Гребри бегал со своей травматикой и, как правило, больше прикрывал нам с Эдвардом спины в бою, чем стрелял. Зато я всегда знал, что с этим сукиным выродком сзади или сбоку ко мне никто не проберется. Да схоронит у себя в обители Господ Бог этого улыбающегося парня.
Мы приехали к гостинице «Сант-Хоум» в 5:36 утра. Вокруг было тихо, все спали. На входе никого не было — избранный отряд полиции, который был введен в курс дела, оперативно убрал всех лишних людей.
Поднялись на седьмой этаж, комната 491. Уилсон уже крыл с противоположной крыши, Джонсон приготовился выбивать, я готов был ввалиться, Джонсон за мной, Гребри — крыть, ну, в общем, всё должно было быть окей.
Всё и было окей, собственно. Ввалились, кого-то нейтрализовал Гребри, остальных пристрелили мы — у нас как бы того, была команда, что при сопротивлении можно их накрывать огнем на поражение, ну а мы, если честно, не особо стали ждать их сопротивления. Гребси так вообще против насилия всегда был, всё время нас на травматику склонял, но ты же понимаешь, что с ней далеко не убежишь особо, когда у врагов что-то посерьезее этой пукалки.
Ну, в общем, всех мы там накрыли, и тут пошла чушь. Джонсон совсем съехал с катушки, и пока мы искали всякое дерьмо, что нужно было властям, он выстрелил кому-то прямо в лицо. Прямо в лицо выстрелил, говорю! Нет, блин, я понимаю там показывать нам свои огромные стальные яйца, говоря о том, что он такой крутой и всех там оставит без мозгов в прямом смысле, но ты прикинь, каким надо быть отморозком, чтобы на самом деле это сделать. Уилсон сразу громко спросил по наушнику, кто стреляет и куда ему смотреть, чтобы в случае чего крыть, но мы в первые секунды две не могли от шока ему ответить. И не ответили потом, потому что побежали к Джонсону с воплями о том, какой он идиот и зачем он это сделал. И тут хрень проросла конкретно. Он наставил на нас свой ствол.
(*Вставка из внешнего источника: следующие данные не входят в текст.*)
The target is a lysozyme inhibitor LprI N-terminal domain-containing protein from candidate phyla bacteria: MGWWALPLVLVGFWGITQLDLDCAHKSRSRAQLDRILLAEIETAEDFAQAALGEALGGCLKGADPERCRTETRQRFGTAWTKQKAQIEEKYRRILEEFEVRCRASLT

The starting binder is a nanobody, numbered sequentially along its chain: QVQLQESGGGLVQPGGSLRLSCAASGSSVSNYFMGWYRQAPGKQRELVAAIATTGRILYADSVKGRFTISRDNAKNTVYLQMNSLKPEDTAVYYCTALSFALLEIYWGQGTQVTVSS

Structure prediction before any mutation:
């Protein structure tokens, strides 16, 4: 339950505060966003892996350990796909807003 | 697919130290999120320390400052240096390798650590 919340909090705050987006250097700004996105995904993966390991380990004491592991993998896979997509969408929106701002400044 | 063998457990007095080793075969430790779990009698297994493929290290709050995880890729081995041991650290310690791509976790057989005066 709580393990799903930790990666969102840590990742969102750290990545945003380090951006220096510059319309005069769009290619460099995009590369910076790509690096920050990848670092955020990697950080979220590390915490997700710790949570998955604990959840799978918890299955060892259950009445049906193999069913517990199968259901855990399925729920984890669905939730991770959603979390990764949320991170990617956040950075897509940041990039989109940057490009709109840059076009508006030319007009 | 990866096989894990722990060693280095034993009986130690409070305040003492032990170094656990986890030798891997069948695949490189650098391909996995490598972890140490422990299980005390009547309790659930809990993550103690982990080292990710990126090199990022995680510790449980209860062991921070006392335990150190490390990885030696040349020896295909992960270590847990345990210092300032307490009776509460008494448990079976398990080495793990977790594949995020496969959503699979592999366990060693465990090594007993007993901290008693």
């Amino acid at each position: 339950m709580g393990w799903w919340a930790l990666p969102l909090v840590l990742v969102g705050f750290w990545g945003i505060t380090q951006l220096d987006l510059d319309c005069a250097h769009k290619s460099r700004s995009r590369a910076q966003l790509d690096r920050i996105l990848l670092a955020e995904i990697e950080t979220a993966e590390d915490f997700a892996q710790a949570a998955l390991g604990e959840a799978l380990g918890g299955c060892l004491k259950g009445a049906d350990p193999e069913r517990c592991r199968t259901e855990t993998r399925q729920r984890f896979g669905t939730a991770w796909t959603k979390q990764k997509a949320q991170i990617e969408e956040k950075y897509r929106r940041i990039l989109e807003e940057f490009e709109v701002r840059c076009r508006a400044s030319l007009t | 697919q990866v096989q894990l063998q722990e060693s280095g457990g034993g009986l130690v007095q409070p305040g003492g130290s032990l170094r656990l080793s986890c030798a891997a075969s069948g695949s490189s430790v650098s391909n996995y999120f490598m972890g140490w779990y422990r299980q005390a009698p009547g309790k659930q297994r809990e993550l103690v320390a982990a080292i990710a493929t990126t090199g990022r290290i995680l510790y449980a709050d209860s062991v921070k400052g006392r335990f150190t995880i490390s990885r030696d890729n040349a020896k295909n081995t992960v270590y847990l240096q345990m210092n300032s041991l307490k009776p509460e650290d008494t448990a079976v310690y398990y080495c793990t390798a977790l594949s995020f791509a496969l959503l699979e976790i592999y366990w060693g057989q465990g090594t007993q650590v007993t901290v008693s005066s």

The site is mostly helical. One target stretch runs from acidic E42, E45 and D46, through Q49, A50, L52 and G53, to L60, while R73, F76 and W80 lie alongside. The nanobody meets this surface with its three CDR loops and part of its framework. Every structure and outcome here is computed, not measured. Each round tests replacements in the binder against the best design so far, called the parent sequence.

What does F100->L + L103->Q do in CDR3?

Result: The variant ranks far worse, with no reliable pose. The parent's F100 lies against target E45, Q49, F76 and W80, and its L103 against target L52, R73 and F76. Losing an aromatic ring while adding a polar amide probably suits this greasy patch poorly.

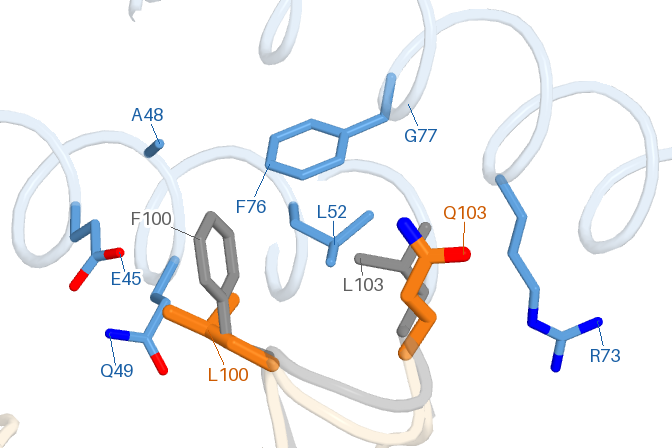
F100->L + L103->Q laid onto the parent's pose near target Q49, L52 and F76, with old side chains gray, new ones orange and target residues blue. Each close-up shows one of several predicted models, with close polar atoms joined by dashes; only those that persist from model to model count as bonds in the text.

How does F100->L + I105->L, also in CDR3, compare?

Стал держать на мушке. Орал, чтобы мы отошли, и «это его разборки». Какие к черту разборки, я так и не понял. Нам пришлось немного отойти, чтобы он хотя бы успокоился. Быстро выхватить оружие — не вариант, он хорошо так нас держал, да и стояли мы с Гребри почти что вместе. Отходя, мы, само собой, начали чуть расходиться с ним, чтобы разброс дроби достал одного, а не двоих. Уилсон орал и вопрошал, что там такое, но ответить мы не могли: и не до него было, и без толку, ведь Джонсон тоже слышал. Надо было что-то делать. Уилсон, видимо, врубился, что тут такое, но Джонсон был вне поля его зрения, раз еще дышал.
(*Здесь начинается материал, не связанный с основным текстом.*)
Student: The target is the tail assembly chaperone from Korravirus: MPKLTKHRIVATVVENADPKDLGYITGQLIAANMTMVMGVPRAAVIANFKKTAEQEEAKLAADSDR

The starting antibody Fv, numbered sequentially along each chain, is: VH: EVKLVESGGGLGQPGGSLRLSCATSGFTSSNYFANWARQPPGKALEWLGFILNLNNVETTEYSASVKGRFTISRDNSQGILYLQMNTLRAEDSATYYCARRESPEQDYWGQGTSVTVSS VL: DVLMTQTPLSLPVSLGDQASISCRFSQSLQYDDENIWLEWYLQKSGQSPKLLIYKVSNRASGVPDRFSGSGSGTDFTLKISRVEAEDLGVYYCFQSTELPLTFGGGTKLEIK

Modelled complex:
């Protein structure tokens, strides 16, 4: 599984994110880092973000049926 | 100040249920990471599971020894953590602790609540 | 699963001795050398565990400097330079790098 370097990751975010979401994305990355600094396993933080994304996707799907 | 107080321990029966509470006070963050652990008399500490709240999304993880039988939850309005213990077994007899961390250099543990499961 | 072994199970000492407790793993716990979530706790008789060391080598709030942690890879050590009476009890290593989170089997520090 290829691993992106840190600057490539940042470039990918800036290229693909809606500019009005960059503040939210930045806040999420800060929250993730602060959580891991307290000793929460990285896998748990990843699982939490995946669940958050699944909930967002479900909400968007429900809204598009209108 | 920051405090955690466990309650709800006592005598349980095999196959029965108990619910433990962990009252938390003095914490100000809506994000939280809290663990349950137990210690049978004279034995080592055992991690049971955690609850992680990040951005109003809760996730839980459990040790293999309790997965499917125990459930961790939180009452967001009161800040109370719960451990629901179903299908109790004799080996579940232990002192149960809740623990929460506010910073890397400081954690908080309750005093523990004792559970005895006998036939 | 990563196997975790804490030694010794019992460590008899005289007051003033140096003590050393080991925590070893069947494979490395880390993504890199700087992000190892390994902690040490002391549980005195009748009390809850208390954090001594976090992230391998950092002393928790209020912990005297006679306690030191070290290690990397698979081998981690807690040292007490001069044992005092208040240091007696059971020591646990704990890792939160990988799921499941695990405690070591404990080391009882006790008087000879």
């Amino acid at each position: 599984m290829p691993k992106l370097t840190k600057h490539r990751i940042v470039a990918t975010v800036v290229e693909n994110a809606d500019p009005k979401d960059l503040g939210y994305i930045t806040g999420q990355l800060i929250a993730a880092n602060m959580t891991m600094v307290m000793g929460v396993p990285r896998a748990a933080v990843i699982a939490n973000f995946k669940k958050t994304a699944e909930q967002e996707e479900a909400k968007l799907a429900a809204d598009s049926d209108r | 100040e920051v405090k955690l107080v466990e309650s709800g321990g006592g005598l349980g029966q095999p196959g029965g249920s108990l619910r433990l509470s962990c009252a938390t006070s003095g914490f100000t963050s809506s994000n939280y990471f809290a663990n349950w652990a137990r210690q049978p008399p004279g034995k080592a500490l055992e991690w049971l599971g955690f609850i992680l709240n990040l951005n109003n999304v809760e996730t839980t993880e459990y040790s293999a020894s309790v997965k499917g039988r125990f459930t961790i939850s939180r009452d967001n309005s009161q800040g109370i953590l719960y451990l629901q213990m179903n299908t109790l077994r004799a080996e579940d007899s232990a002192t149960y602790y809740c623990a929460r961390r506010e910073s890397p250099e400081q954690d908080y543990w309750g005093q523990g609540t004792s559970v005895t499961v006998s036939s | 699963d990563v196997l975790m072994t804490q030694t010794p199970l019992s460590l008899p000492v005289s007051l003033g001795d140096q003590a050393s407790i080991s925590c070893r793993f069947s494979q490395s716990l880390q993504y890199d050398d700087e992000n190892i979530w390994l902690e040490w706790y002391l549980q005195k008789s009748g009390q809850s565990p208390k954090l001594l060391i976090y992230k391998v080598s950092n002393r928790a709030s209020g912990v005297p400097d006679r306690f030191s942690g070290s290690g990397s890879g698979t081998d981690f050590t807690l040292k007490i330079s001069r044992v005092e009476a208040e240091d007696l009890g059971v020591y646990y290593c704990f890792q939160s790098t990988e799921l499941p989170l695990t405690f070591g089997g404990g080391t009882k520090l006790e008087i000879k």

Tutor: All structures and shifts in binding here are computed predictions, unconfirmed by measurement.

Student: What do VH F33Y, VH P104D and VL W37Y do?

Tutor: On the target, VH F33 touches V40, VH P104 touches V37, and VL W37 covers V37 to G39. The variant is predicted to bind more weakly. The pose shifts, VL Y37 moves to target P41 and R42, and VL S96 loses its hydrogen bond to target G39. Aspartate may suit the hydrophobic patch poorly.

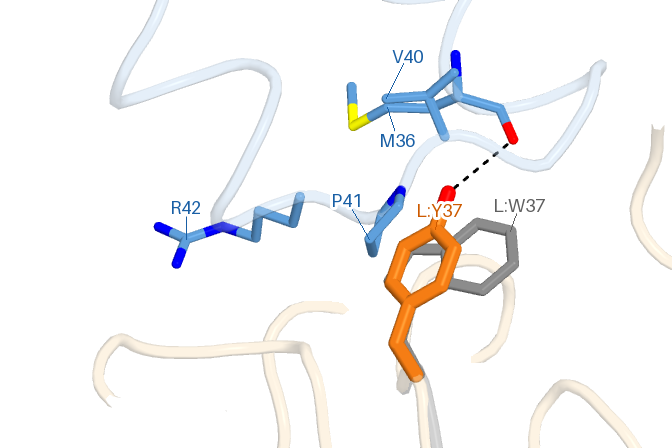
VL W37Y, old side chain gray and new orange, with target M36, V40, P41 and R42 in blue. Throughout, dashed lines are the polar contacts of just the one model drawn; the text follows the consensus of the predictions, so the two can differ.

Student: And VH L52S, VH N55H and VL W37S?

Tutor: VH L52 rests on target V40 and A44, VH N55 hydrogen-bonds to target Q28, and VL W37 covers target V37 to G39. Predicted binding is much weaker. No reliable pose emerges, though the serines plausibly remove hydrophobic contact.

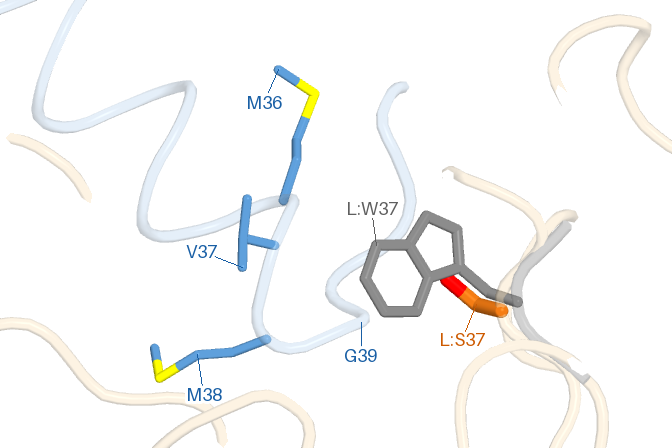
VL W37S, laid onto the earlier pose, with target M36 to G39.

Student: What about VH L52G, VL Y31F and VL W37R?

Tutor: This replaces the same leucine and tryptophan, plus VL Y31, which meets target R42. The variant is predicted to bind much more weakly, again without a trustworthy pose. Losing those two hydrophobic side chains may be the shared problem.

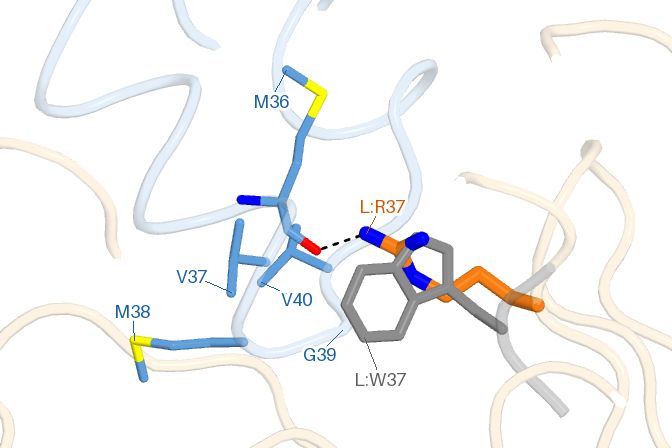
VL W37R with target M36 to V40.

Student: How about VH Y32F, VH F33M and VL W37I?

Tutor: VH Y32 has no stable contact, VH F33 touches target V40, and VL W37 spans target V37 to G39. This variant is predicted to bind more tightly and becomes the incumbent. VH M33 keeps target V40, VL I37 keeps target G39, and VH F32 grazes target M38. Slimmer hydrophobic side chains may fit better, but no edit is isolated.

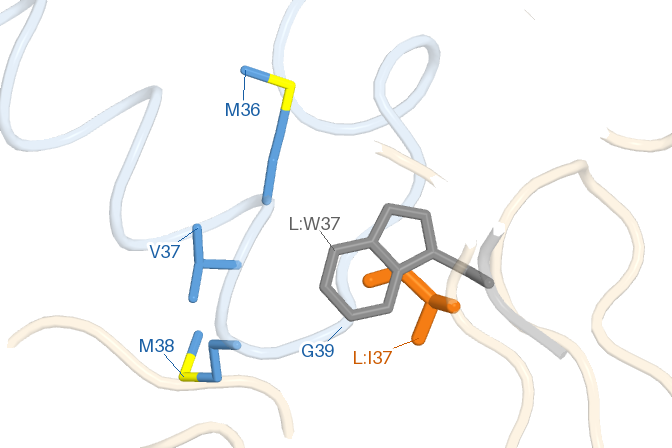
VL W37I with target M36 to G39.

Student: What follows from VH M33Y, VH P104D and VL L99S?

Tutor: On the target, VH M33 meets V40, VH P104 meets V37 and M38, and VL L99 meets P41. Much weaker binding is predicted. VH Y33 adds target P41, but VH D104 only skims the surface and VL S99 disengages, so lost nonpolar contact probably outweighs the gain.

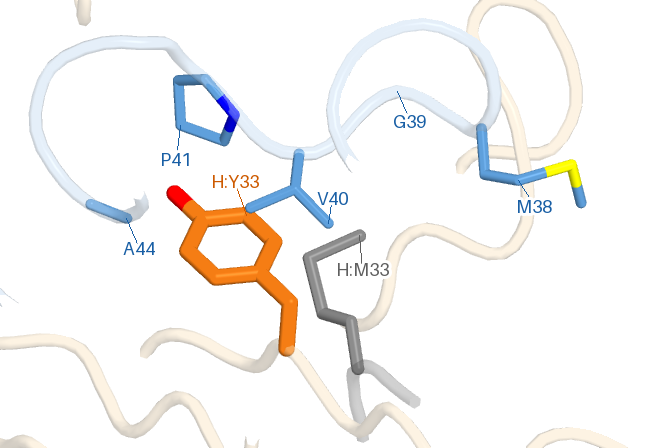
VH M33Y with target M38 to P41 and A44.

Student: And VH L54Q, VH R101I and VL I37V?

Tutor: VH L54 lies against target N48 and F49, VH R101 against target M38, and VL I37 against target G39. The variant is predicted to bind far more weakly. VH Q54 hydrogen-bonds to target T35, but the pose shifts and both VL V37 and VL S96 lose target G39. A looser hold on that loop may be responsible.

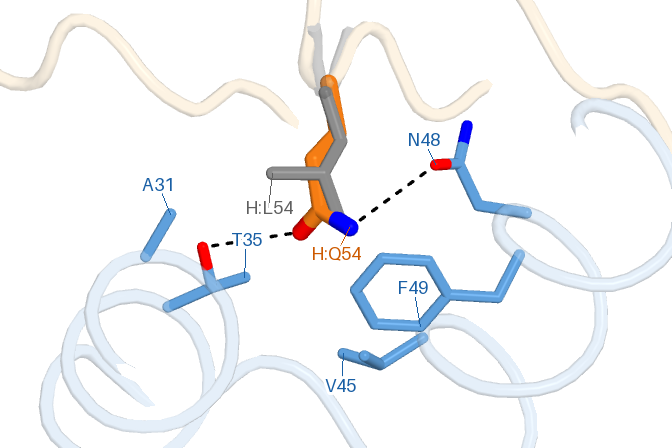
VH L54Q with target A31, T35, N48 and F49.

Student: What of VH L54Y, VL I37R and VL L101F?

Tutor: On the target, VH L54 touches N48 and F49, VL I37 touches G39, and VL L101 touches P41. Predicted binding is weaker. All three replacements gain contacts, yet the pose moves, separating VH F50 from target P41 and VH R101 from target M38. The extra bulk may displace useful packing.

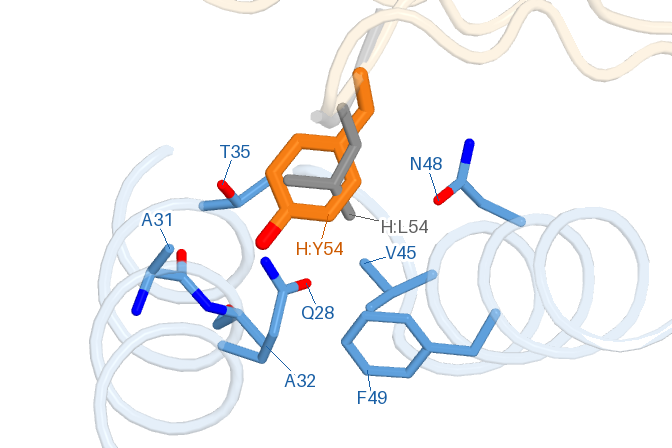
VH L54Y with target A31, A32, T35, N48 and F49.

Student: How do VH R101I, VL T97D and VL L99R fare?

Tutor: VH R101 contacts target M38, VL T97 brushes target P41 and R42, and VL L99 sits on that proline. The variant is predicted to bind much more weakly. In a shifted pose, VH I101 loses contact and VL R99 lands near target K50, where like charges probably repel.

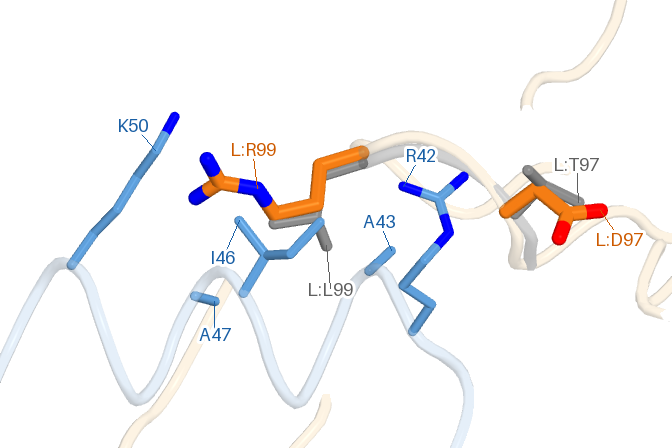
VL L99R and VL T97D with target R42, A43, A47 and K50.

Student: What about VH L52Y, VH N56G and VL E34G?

И, Фрэнки, ты знаешь, если бы в тот момент Эдвард убил меня, то это было бы правильнее. Я был еще зеленый пацаном, мало что понимал и мало что мог потерять. Но Гребри решил иначе. Он резко сорвался с места, пытаясь повалить Джонсона, и дал мне время выхватить оружие — я не запаниковал, сориентировался сразу. Однако этот больной тоже был не лыком шит, и Гребри через четыре дня я увидел на похоронах. В закрытом гробу. С американским развевающимся на ветру флагом около него. Служил Америке, умер за Америку.
Я тоже так бы хотел. Но уже не судьба.
На похоронах Джонсона я не присутствовал.

— Ты понимаешь, через какой ад мне пришлось пройти на моем первом же задании? Наблюдать смерть одного напарника от рук другого и самому убить его…
Пожалуй, только распробовав вкус убийства, я уже потихоньку начал чувствовать и всю ту горечь осознания того, что ты — крутой брутальный мужик с пушкой в руках.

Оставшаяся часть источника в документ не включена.